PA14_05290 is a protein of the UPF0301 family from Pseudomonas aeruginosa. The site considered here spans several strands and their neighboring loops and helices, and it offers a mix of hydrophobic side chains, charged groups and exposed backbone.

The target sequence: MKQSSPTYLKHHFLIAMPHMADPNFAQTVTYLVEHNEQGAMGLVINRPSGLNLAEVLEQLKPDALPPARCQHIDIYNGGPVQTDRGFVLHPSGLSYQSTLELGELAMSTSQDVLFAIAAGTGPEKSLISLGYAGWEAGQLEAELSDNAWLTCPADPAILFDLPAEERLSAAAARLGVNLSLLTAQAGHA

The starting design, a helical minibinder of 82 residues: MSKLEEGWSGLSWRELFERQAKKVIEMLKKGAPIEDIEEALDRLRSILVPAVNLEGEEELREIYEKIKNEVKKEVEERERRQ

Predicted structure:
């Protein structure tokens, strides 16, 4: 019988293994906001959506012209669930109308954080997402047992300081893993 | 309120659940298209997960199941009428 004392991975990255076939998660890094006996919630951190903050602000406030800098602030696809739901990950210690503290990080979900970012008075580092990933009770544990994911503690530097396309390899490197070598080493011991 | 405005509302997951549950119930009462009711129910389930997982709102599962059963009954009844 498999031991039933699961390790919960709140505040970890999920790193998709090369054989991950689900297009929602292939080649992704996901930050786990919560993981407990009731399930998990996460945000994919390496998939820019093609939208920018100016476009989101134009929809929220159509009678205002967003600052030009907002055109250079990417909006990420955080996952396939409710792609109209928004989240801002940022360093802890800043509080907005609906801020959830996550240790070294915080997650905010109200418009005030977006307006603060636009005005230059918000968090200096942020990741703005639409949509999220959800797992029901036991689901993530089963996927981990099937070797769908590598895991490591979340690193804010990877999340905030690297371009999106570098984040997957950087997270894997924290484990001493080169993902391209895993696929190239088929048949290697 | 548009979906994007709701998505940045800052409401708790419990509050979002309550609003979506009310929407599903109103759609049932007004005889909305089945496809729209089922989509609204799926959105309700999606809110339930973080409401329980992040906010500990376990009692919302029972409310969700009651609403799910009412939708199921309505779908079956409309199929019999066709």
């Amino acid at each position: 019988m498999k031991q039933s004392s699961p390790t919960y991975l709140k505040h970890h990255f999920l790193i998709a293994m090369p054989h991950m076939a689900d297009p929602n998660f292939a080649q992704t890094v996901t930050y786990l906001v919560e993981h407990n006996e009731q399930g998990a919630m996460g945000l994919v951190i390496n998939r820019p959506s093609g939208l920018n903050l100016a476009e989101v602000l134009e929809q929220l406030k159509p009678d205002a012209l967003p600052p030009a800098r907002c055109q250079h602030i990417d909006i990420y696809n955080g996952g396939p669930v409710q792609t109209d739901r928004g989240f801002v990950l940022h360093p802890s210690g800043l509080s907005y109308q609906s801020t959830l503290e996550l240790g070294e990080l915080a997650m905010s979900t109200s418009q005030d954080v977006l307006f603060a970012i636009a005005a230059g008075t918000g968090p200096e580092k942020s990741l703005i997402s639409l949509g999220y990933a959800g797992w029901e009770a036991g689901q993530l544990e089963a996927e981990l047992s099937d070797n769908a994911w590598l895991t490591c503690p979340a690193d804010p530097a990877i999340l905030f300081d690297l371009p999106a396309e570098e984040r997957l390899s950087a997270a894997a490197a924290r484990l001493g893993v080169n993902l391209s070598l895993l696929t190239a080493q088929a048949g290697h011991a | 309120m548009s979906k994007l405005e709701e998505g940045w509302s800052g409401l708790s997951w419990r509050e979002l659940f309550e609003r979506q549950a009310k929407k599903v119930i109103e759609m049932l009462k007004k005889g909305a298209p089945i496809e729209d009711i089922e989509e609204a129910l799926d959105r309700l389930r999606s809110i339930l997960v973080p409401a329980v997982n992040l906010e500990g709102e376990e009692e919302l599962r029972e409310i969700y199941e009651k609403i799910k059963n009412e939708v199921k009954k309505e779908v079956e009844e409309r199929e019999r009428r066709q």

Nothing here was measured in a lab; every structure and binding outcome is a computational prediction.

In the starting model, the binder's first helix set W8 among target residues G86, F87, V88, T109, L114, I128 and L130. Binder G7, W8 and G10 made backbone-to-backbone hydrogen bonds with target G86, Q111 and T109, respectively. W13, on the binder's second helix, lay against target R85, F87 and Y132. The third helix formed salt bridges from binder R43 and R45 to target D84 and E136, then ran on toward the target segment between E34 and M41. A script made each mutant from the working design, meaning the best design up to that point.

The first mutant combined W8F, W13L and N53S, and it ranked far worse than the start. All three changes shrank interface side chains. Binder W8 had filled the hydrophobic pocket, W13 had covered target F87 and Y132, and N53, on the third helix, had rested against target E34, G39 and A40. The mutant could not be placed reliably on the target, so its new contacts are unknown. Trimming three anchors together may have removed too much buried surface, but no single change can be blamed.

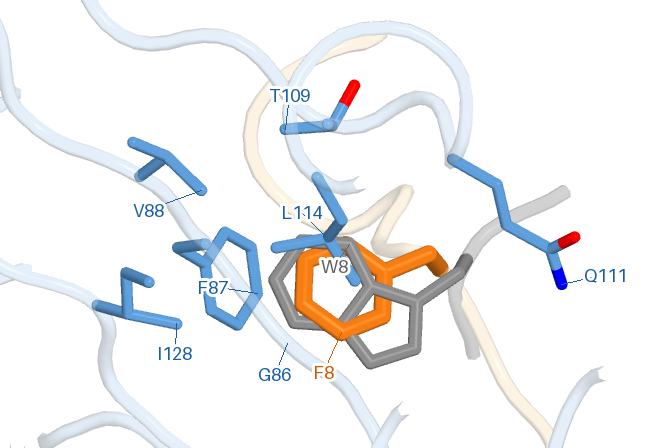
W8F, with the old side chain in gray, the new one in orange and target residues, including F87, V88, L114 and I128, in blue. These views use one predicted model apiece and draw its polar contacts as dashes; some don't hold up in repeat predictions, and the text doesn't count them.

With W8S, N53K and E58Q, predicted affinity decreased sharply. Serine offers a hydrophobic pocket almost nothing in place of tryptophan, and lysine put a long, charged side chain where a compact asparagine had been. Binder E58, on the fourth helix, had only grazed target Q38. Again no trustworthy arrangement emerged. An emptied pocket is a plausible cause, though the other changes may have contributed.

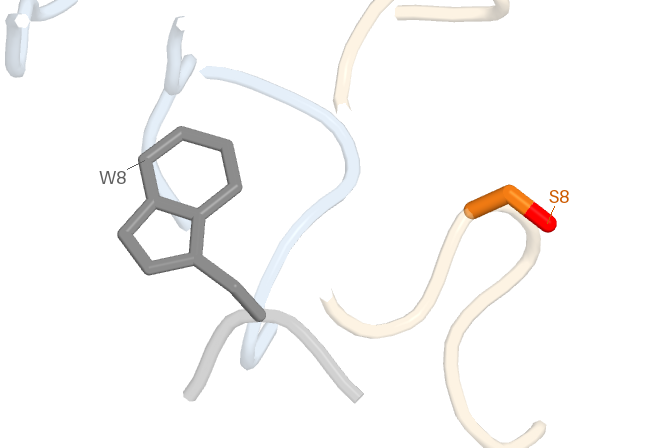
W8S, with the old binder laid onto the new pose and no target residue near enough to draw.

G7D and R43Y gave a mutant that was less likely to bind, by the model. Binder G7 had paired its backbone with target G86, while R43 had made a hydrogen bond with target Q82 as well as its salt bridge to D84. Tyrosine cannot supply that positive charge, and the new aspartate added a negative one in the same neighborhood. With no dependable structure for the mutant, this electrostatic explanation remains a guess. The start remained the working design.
#####
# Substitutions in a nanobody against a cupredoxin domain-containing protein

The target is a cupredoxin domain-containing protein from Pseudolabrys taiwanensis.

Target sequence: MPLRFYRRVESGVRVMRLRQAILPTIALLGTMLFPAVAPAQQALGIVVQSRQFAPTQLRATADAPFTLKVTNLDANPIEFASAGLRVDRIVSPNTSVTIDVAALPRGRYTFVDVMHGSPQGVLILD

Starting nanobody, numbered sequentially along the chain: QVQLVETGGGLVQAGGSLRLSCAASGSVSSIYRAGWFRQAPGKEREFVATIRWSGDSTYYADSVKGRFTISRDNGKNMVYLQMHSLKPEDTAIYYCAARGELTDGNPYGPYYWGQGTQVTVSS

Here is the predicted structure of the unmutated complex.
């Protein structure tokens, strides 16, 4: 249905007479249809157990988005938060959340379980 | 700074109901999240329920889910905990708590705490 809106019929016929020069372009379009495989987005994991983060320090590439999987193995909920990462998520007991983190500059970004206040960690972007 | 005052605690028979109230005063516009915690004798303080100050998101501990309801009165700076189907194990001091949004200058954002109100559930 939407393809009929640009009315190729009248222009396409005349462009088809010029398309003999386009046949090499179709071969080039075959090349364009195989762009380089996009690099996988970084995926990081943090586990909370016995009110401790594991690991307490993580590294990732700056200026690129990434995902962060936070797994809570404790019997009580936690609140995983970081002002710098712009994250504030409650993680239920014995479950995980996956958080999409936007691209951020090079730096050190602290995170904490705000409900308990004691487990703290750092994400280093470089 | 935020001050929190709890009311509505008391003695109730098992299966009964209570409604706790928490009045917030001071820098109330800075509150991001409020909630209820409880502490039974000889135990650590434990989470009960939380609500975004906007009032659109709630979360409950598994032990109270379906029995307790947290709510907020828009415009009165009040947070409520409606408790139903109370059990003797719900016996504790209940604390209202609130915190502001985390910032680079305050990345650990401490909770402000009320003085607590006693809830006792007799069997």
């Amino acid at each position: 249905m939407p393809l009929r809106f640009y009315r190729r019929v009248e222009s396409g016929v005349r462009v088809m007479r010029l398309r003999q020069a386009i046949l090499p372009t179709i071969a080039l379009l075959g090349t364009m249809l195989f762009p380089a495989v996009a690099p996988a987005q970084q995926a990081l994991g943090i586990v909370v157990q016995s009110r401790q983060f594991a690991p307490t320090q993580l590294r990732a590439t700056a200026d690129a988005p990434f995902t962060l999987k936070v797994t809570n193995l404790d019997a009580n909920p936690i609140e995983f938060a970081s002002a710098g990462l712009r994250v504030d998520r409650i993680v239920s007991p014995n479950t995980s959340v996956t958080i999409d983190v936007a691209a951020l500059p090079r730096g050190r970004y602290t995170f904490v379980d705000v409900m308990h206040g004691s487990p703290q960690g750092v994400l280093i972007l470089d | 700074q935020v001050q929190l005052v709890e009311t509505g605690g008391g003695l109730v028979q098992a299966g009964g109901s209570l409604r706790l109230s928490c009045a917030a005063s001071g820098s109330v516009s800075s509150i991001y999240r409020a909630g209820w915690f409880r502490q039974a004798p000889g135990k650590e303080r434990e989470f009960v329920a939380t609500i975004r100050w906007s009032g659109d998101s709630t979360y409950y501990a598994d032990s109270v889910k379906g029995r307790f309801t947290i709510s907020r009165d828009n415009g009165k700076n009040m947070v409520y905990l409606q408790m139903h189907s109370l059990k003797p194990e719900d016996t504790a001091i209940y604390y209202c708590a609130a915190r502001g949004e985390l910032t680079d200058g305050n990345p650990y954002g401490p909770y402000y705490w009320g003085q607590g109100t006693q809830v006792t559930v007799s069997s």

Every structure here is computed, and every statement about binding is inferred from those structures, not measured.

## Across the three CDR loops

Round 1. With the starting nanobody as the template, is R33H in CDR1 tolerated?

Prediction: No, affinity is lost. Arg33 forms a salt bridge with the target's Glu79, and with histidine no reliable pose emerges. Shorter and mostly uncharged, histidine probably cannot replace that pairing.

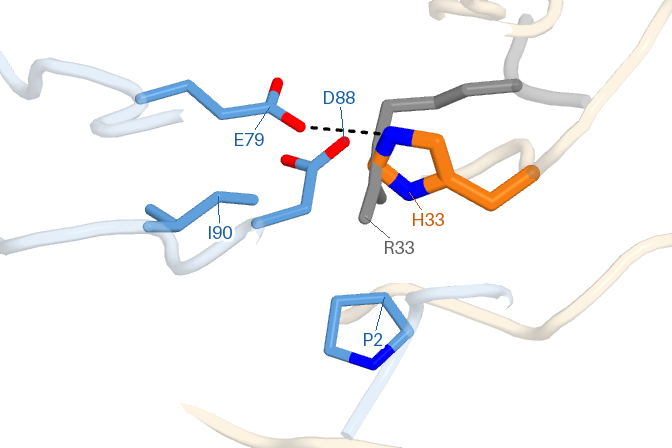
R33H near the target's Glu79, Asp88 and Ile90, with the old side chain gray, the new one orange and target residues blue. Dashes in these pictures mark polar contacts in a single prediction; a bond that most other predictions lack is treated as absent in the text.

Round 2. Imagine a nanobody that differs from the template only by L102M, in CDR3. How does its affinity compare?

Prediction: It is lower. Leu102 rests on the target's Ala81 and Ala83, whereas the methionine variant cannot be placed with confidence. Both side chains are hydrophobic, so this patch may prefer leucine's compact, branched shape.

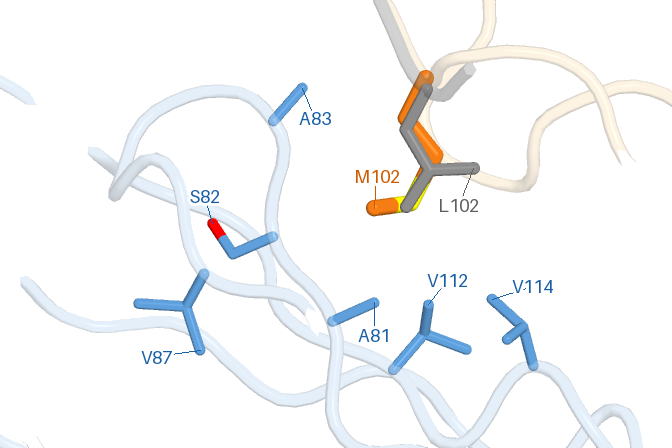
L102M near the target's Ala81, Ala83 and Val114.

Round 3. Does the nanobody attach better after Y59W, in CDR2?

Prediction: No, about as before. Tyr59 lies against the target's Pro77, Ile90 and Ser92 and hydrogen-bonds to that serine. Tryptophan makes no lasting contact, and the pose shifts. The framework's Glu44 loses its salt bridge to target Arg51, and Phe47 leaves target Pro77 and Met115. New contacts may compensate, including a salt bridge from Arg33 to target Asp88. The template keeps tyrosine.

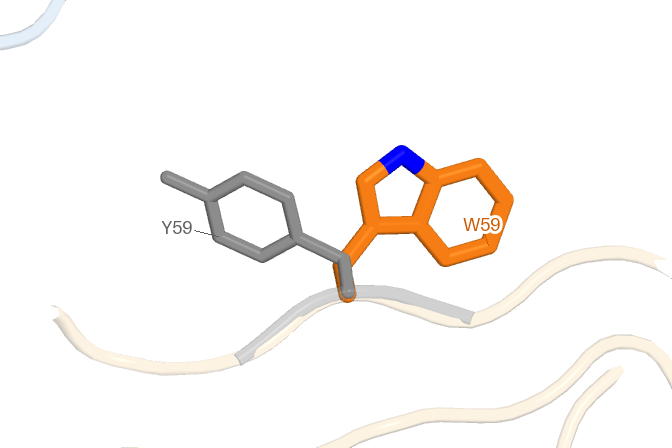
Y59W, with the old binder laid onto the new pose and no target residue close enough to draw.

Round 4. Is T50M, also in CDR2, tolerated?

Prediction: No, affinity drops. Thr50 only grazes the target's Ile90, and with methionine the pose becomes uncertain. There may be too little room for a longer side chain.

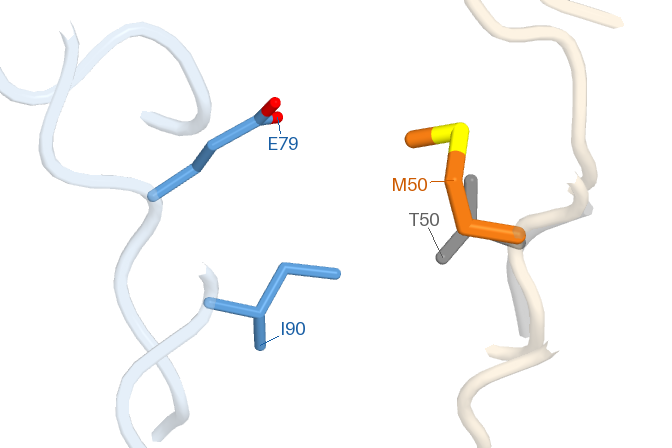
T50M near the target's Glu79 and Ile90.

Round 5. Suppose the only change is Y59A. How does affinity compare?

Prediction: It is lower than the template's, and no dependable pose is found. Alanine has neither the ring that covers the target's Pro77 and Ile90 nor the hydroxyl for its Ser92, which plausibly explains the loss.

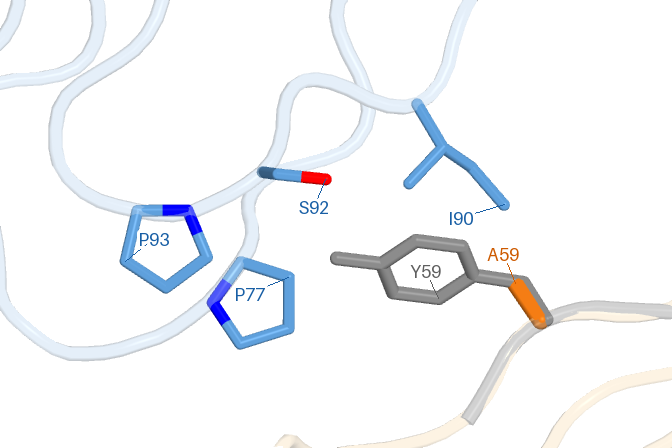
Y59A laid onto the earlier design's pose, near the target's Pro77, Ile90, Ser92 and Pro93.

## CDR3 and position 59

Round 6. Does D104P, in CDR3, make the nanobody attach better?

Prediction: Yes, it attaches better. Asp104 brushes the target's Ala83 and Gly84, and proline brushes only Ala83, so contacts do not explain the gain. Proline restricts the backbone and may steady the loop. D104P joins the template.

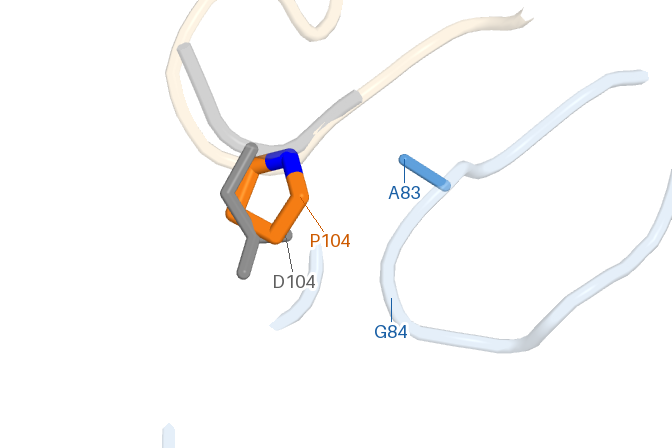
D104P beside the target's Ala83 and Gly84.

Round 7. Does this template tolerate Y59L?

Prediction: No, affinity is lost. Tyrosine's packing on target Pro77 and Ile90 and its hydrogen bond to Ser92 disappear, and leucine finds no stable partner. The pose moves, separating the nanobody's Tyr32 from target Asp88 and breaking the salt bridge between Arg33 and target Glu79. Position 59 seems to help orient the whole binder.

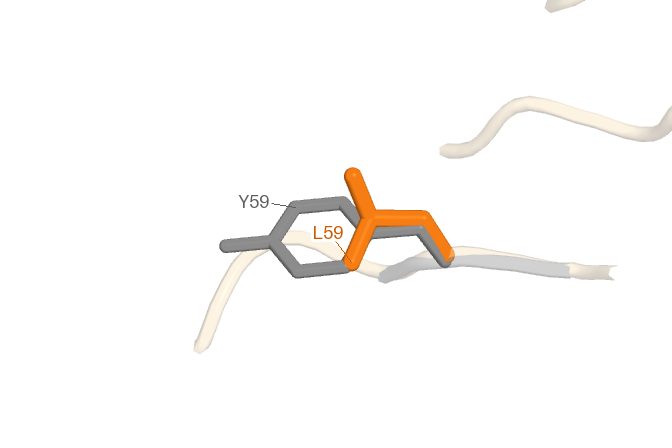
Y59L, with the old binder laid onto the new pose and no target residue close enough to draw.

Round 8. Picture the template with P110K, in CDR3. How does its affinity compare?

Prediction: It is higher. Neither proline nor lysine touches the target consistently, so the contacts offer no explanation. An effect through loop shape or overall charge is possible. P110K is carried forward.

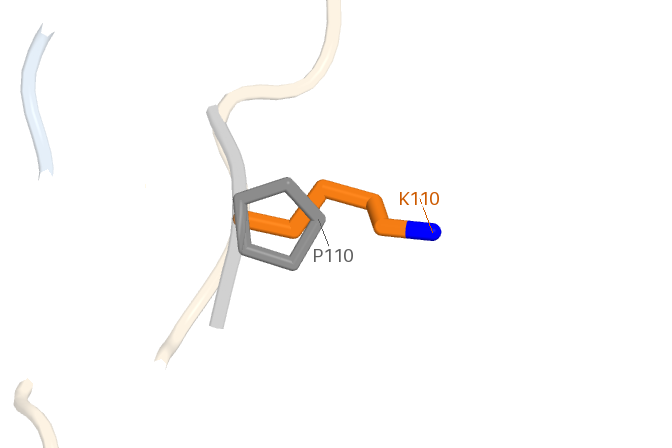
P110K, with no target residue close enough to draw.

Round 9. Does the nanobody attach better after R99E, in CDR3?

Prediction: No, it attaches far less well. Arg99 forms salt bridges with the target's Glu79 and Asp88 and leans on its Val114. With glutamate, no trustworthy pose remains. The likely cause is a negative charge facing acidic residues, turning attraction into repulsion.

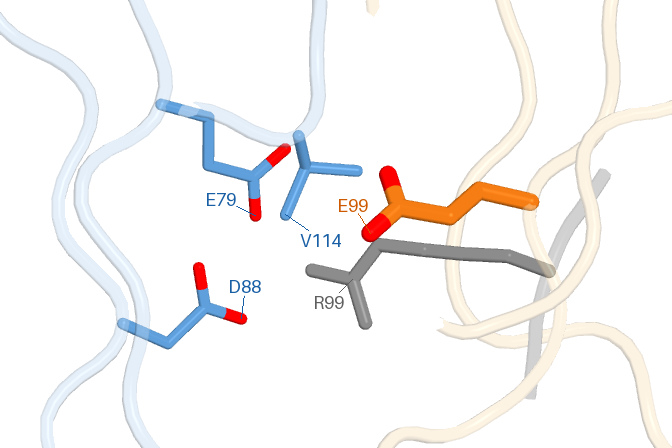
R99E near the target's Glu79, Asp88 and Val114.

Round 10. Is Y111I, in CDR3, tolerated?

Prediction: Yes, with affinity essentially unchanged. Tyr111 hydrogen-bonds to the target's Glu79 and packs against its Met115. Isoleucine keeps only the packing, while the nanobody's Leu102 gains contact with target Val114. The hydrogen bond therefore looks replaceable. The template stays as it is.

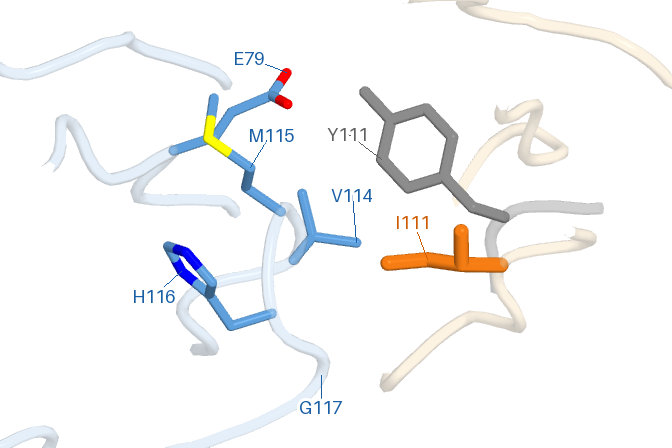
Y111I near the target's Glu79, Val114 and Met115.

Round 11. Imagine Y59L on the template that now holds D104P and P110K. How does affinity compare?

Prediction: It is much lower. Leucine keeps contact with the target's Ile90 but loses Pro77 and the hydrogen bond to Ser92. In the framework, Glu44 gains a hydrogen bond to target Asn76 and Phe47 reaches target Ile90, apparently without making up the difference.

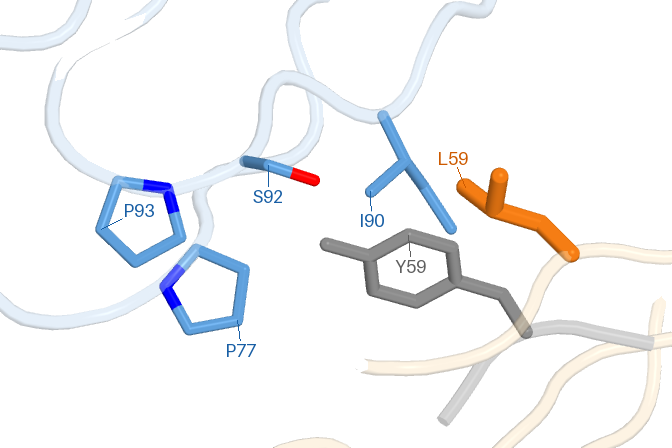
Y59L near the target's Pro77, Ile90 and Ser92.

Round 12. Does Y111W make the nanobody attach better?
#####
Aim of the exercise ▸ An exact copy of the lines above between the line holding "# Substitutions in" and the line holding "Here is the", inclusive, is the whole answer.

Response ▸
# Substitutions in a nanobody against a cupredoxin domain-containing protein

The target is a cupredoxin domain-containing protein from Pseudolabrys taiwanensis.

Target sequence: MPLRFYRRVESGVRVMRLRQAILPTIALLGTMLFPAVAPAQQALGIVVQSRQFAPTQLRATADAPFTLKVTNLDANPIEFASAGLRVDRIVSPNTSVTIDVAALPRGRYTFVDVMHGSPQGVLILD

Starting nanobody, numbered sequentially along the chain: QVQLVETGGGLVQAGGSLRLSCAASGSVSSIYRAGWFRQAPGKEREFVATIRWSGDSTYYADSVKGRFTISRDNGKNMVYLQMHSLKPEDTAIYYCAARGELTDGNPYGPYYWGQGTQVTVSS

Here is the predicted structure of the unmutated complex.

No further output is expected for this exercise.